According to India’s aviation regulator, IndiGo canceled and refunded a staggering 586,705 flight bookings between Dec. 1 and Dec. 7, resulting in refund payouts of approximately ₹569.65 crore (roughly $68 million). When including cancellations going back to Nov. 21, the total number of bookings that were canceled and refunded climbed to 955,591, with the airline issuing refunds totaling about ₹827 crore (around $99 million).
What made things worse was the complete lack of communication — one second, you were waiting, the next, you were left with whispers of endless delays, cancelations, and chaos. People with kids, elderly passengers, business travelers scrambling for alternative flights or refunds. I heard dozens of panicked messages from fellow passengers — some were given new flight times 24 hours later, others were forced to abandon their plans altogether.
READ: Massive IndiGo meltdown brings India’s aviation system to its knees (
The disruption intensified between Dec. 3 and Dec. 5, when IndiGo, which operates about 112 flights daily out of Kolkata, canceled more than 150 flights. Many of the flights that did depart were delayed by several hours, and a number of others were rescheduled. Travel chaos peaked on Dec. 5, as passengers booked on nearly 50 flights discovered at the last minute that their flights had been canceled, creating widespread frustration and confusion at the airport.

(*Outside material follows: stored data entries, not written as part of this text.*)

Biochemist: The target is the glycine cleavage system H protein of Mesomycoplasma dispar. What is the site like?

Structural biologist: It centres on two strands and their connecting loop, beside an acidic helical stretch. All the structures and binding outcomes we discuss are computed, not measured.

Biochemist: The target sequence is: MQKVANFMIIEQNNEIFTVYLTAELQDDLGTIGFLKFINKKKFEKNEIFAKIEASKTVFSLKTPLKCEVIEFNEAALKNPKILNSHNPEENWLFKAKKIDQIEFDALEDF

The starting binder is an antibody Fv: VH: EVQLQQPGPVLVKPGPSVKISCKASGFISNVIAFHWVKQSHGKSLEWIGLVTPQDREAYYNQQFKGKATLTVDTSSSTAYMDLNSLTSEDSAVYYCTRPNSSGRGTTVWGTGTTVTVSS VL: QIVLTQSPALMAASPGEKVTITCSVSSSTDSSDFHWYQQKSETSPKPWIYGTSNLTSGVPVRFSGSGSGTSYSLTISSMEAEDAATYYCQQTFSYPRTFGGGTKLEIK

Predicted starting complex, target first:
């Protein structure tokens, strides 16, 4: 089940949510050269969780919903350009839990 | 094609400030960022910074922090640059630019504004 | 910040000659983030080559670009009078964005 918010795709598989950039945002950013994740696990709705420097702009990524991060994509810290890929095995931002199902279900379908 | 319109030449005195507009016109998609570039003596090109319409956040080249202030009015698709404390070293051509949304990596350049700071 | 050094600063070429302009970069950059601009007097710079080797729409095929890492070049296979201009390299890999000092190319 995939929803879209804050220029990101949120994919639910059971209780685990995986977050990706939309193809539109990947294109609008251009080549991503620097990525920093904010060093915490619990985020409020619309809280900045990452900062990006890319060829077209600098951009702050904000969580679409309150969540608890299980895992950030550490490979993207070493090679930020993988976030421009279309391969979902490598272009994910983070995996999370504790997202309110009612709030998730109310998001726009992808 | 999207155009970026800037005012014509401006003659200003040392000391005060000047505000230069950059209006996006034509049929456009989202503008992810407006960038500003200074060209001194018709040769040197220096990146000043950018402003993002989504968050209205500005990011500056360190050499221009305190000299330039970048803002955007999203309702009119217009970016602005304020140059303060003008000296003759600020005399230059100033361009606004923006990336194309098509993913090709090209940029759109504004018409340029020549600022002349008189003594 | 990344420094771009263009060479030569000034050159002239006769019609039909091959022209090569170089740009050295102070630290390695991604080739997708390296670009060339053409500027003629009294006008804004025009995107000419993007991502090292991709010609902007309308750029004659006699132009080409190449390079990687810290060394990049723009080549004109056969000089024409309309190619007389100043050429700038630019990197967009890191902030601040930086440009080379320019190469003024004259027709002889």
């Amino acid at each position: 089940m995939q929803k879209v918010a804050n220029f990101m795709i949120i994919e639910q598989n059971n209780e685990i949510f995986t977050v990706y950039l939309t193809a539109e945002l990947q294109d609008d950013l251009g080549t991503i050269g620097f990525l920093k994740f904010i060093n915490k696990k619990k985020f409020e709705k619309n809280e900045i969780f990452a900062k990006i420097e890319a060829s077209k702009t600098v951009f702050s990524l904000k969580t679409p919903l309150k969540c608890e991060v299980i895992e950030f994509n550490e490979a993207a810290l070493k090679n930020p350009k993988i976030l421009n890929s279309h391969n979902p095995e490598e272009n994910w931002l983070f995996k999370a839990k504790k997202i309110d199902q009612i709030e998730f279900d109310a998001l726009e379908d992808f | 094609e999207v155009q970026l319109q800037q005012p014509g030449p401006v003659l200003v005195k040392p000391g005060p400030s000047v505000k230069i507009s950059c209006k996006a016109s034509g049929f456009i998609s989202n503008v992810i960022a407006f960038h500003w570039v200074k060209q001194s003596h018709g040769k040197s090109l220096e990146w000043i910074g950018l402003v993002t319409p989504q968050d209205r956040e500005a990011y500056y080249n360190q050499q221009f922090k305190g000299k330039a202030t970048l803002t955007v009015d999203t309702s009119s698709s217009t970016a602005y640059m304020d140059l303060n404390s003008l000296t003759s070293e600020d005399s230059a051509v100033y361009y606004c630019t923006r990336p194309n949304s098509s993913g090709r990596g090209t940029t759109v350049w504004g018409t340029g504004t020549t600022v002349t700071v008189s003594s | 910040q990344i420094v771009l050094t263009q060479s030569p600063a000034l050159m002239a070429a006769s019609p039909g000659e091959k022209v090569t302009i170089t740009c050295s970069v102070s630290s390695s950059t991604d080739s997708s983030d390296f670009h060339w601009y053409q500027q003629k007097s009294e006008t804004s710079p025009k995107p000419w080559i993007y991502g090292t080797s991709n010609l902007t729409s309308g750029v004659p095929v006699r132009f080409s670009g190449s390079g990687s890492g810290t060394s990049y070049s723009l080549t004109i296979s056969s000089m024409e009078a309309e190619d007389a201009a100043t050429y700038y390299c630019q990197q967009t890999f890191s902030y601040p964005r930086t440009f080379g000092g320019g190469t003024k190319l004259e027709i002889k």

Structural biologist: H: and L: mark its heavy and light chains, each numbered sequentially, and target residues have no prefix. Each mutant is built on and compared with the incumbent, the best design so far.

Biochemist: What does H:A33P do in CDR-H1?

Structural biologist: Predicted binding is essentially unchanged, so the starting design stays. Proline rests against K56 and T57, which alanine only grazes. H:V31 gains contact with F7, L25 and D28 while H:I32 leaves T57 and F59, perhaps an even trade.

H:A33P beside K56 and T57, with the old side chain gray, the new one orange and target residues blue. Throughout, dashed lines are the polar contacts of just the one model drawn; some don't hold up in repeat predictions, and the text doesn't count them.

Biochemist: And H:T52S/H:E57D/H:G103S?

What began as a series of minor delays escalated on December 5 into over 1,000 flight cancellations, leaving travelers stranded and forcing many to miss weddings, funerals, and important exams.
As the hours dragged on, frustration and anger grew. On social media and in airport halls, people were calling this a “meltdown,” blaming the airline for mismanagement.
I was rebooked on a rerouted flight with a stopover, even though my original itinerary was nonstop. When that, too, fell through after another full day of delays, I was issued yet another ticket — this time for Dec. 5. As the same thing happened for the third day in a row, this time all flights booked from Dec. 5-15 were cancelled and were issued notices of refunds.
The ongoing travel chaos has been largely attributed to the airline’s uneven pilot scheduling and rostering, which was disrupted after the full rollout of stricter rest and duty regulations on Nov. 1.
READ: US aviation industry struggling amid recent plane crashes (
Is IndiGo — India’s biggest airline — just too dominant to care when things go wrong? While it issued a “heartfelt apology,” it also noted that airline operations would not be stabilized till Feb. 10, 2026 which is two months away. As the clock ticked each day, alternate travel options narrowed down with a bottleneck forming for trains and buses. Why were other airlines unavailable? IndiGo’s near monopoly over the domestic air travel market in India shines with the latest meltdown — no other airline contenders, namely Air India, SpiceJet or Akasa, had flights available and even if they did, the prices were hiked 10 times over, making air travel next to impossible in the country.
While this incident vaguely reminded me of the holiday season crunch the United States has during Christmas and Thanksgiving every year with millions traveling across the country — this level of mass cancellations, leaving thousands of passengers stranded helpless felt more reminiscent of air travel during the COVID-19.
When one airline accounts for such a huge share of national air travel, its failures ripple across thousands of lives. For many of us, this week’s chaos was proof that their size and near-monopoly give them a safety net — even as passengers bear the cost.